Best practices for closing a credit card safely
If you’ve decided that closing a credit card is the right choice, following these best practices can help minimize any negative effects on your credit score.
- pay off your balance first – Ensure that the card balance is fully paid before closing the account to avoid interest charges or missed payments.
- redeem any remaining rewards – If your card offers rewards, points, or cashback, use them before canceling the card to avoid losing any benefits.
- consider transferring your credit limit – Some issuers allow you to transfer your credit limit to another card from the same provider, which can help maintain your overall available credit.

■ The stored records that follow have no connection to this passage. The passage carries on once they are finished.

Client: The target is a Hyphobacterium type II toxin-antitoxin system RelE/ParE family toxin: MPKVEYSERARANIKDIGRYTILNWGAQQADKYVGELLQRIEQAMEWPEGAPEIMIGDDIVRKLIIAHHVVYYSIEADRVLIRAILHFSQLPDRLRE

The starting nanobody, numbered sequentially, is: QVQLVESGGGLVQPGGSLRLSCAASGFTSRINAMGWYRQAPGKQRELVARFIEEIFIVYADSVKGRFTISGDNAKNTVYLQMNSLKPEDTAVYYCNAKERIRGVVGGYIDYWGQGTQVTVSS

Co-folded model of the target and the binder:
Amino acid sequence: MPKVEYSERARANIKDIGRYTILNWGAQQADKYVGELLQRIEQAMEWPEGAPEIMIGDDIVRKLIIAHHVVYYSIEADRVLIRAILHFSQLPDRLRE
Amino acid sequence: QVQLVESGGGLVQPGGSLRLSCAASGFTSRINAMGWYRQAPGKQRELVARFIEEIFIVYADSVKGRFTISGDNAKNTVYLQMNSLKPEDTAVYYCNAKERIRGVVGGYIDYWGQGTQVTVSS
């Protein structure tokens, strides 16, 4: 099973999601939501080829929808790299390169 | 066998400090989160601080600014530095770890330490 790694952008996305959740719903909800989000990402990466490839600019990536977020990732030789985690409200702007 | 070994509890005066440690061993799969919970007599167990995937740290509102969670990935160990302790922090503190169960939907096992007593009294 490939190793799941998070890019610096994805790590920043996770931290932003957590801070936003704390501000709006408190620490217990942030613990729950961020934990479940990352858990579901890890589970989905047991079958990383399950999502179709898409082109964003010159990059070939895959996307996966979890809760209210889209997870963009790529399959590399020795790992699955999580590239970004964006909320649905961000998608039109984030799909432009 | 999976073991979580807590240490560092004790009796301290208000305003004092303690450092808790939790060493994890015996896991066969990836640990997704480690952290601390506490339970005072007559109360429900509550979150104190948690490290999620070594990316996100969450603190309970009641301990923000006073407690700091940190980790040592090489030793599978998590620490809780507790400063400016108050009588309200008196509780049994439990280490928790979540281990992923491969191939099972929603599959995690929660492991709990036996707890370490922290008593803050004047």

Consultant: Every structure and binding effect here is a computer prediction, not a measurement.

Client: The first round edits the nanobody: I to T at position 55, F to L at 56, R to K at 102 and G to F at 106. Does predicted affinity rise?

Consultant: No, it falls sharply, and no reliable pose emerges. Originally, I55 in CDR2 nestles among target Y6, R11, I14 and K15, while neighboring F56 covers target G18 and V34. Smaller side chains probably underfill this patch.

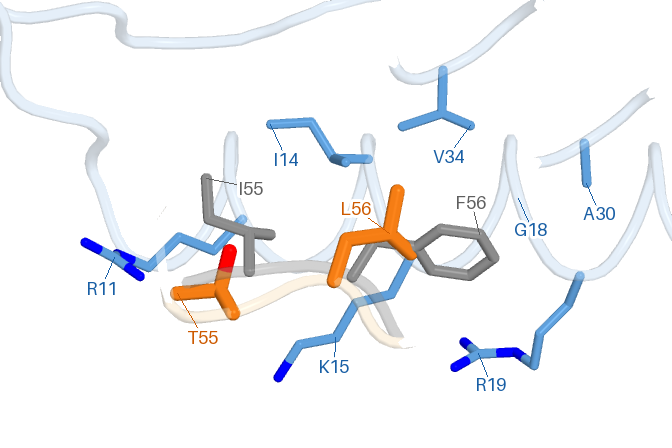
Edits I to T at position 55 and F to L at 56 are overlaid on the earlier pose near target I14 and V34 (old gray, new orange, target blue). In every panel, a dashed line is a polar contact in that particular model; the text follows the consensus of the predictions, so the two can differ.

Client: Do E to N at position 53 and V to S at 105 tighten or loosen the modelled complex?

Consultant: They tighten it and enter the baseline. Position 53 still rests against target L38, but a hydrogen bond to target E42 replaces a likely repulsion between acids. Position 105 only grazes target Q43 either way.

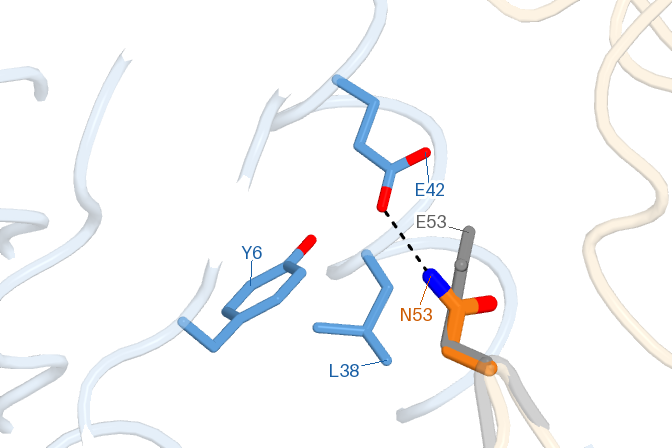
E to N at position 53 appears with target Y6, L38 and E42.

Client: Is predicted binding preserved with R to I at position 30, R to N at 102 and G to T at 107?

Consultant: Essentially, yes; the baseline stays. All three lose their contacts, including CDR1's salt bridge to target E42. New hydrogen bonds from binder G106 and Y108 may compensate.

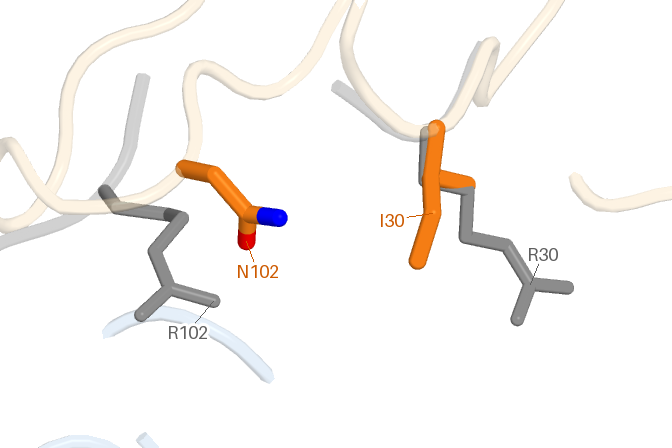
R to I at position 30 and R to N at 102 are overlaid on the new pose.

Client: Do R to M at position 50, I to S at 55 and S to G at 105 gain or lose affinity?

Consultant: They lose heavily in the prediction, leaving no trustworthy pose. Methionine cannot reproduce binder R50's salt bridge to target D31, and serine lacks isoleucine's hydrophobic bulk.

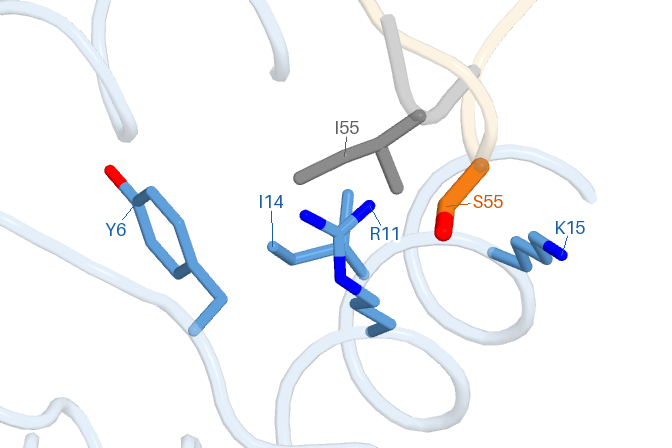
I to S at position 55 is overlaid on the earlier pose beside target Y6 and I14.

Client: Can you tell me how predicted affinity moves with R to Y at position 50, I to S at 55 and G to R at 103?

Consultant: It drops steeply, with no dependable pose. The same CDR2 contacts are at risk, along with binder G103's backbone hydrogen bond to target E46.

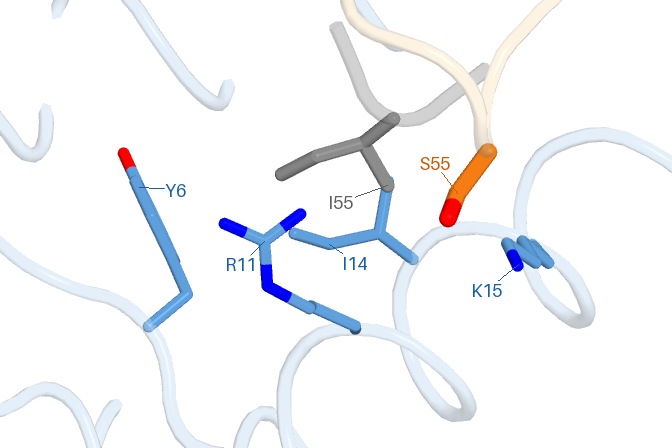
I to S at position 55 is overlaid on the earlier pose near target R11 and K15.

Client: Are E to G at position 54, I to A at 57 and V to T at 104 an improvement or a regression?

- keep your oldest accounts open – If possible, avoid closing your oldest credit card, as it contributes to the length of your credit history.
- monitor your credit report – After closing the card, check your credit report to ensure the account is correctly marked as closed and there are no errors.
- notify recurring payment services – If you have subscriptions or automatic payments linked to the card, update them with another payment method to avoid missed payments.
Alternative options to closing a credit card
Instead of canceling a credit card outright, consider these alternatives that may help you achieve your financial goals without negatively impacting your credit score.
Downgrade to a no-fee card
If your main reason for canceling is an annual fee, check if the issuer offers a no-fee version of the card. This way, you can keep the account open without incurring extra costs.
Lock the card instead of canceling
Some credit card issuers allow you to temporarily lock your card, preventing unauthorized transactions while keeping the account open. This can be a good option if you want to avoid using the card but still maintain your credit history.
Use the card occasionally for small purchases
To keep the card active and prevent it from being closed by the issuer, use it for a small recurring expense, such as a subscription service, and pay off the balance in full each month.
Request a lower credit limit
If you’re worried about overspending, consider requesting a lower credit limit instead of closing the card. This can reduce your available credit while keeping the account open.
Conclusion
Closing a credit card in the U.S. can have both short-term and long-term effects on your credit score. While it may seem like a simple financial decision, it’s important to consider how it impacts your credit utilization, length of credit history, and overall credit profile.
If you must close a credit card, taking the right precautions—such as paying off the balance, redeeming rewards, and keeping your oldest accounts open—can help minimize any negative consequences. However, in many cases, keeping the card open or exploring alternative options may be a better financial move.
Before making any decisions, assess your personal financial situation, weigh the pros and cons, and choose the best approach to maintain a healthy credit score.